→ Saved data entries
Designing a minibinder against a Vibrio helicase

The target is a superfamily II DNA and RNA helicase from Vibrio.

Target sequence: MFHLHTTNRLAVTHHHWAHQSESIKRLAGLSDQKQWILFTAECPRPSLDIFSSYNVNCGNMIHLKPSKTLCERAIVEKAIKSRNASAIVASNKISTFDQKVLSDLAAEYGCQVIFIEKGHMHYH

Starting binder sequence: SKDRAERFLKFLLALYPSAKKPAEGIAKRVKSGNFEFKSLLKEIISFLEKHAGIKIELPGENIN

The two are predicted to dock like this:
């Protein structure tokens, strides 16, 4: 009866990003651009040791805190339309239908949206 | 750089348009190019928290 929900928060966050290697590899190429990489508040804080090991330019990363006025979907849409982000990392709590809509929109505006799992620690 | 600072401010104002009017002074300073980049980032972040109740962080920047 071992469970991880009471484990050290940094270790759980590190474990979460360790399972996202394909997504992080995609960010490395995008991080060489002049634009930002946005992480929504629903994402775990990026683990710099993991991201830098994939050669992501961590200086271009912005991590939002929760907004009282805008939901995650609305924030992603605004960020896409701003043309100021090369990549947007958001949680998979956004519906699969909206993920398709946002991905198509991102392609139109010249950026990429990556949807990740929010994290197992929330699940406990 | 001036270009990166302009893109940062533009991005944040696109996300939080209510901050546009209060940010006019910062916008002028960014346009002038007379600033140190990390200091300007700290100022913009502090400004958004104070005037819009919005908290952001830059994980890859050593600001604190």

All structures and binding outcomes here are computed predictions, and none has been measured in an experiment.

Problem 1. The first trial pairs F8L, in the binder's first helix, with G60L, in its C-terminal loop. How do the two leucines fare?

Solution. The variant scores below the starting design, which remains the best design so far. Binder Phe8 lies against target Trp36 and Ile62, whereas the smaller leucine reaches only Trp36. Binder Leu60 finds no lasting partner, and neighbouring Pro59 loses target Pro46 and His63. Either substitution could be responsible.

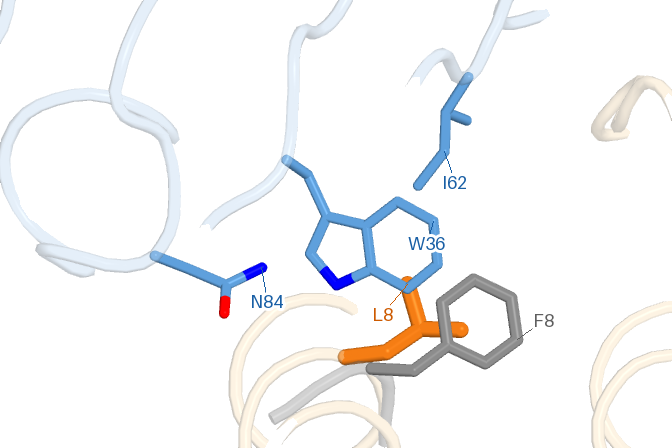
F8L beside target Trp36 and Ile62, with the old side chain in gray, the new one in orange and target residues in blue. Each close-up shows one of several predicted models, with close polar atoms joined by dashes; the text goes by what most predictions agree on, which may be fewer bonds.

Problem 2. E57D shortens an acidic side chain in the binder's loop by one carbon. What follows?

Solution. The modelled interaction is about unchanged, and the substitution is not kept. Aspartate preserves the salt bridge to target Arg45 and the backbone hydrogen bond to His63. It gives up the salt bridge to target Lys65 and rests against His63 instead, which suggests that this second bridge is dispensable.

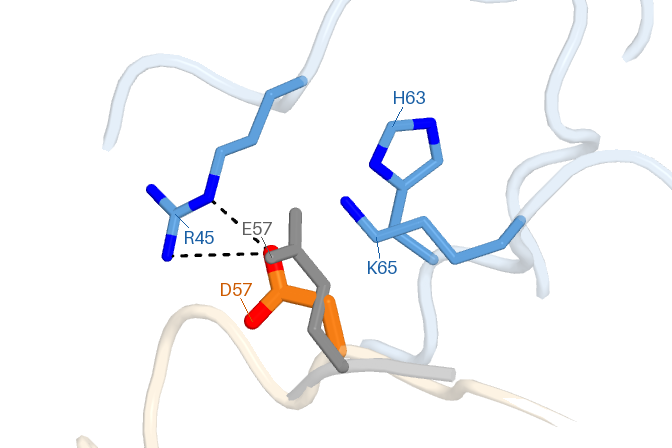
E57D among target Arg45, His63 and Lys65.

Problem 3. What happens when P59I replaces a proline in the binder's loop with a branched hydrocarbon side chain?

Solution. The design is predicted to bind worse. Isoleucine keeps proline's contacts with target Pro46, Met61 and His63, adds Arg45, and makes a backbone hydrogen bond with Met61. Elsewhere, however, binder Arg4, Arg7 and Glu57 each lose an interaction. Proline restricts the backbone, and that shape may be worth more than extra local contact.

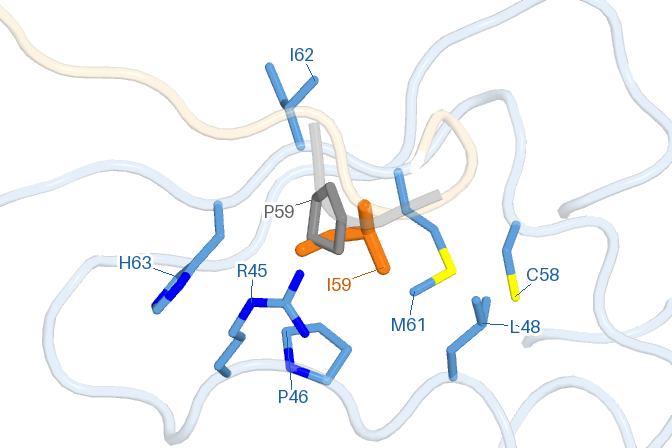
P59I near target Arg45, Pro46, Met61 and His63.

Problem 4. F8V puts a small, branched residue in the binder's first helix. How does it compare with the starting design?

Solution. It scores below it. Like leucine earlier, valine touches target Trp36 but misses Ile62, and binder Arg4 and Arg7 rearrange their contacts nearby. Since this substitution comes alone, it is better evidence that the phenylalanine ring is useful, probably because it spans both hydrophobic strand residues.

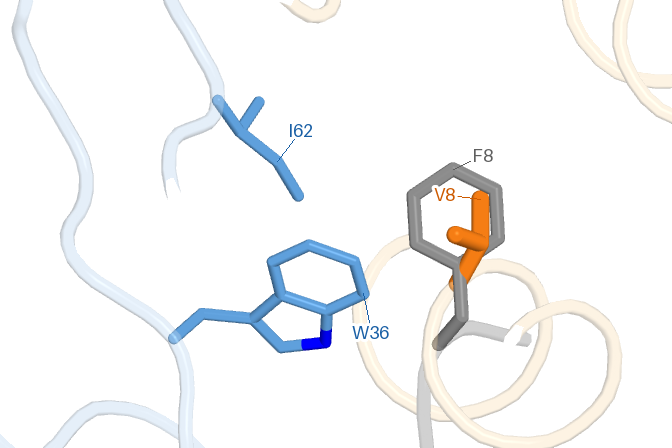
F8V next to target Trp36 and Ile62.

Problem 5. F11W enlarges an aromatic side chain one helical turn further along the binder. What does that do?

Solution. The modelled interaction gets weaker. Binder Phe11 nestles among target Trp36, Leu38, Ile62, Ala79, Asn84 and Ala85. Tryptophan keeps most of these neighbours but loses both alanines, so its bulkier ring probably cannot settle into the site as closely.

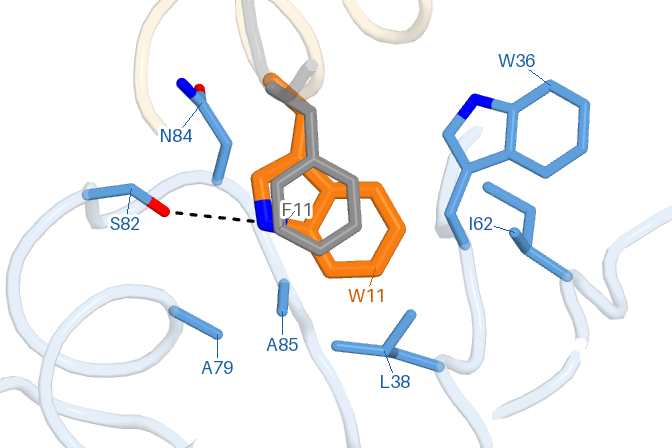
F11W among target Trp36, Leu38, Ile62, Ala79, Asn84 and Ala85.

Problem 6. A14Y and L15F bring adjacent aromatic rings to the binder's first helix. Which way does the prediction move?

→ What to work on
Determine how many lines of the records contain the word "does". Reply with the number by itself.

→ Output of the exercise
3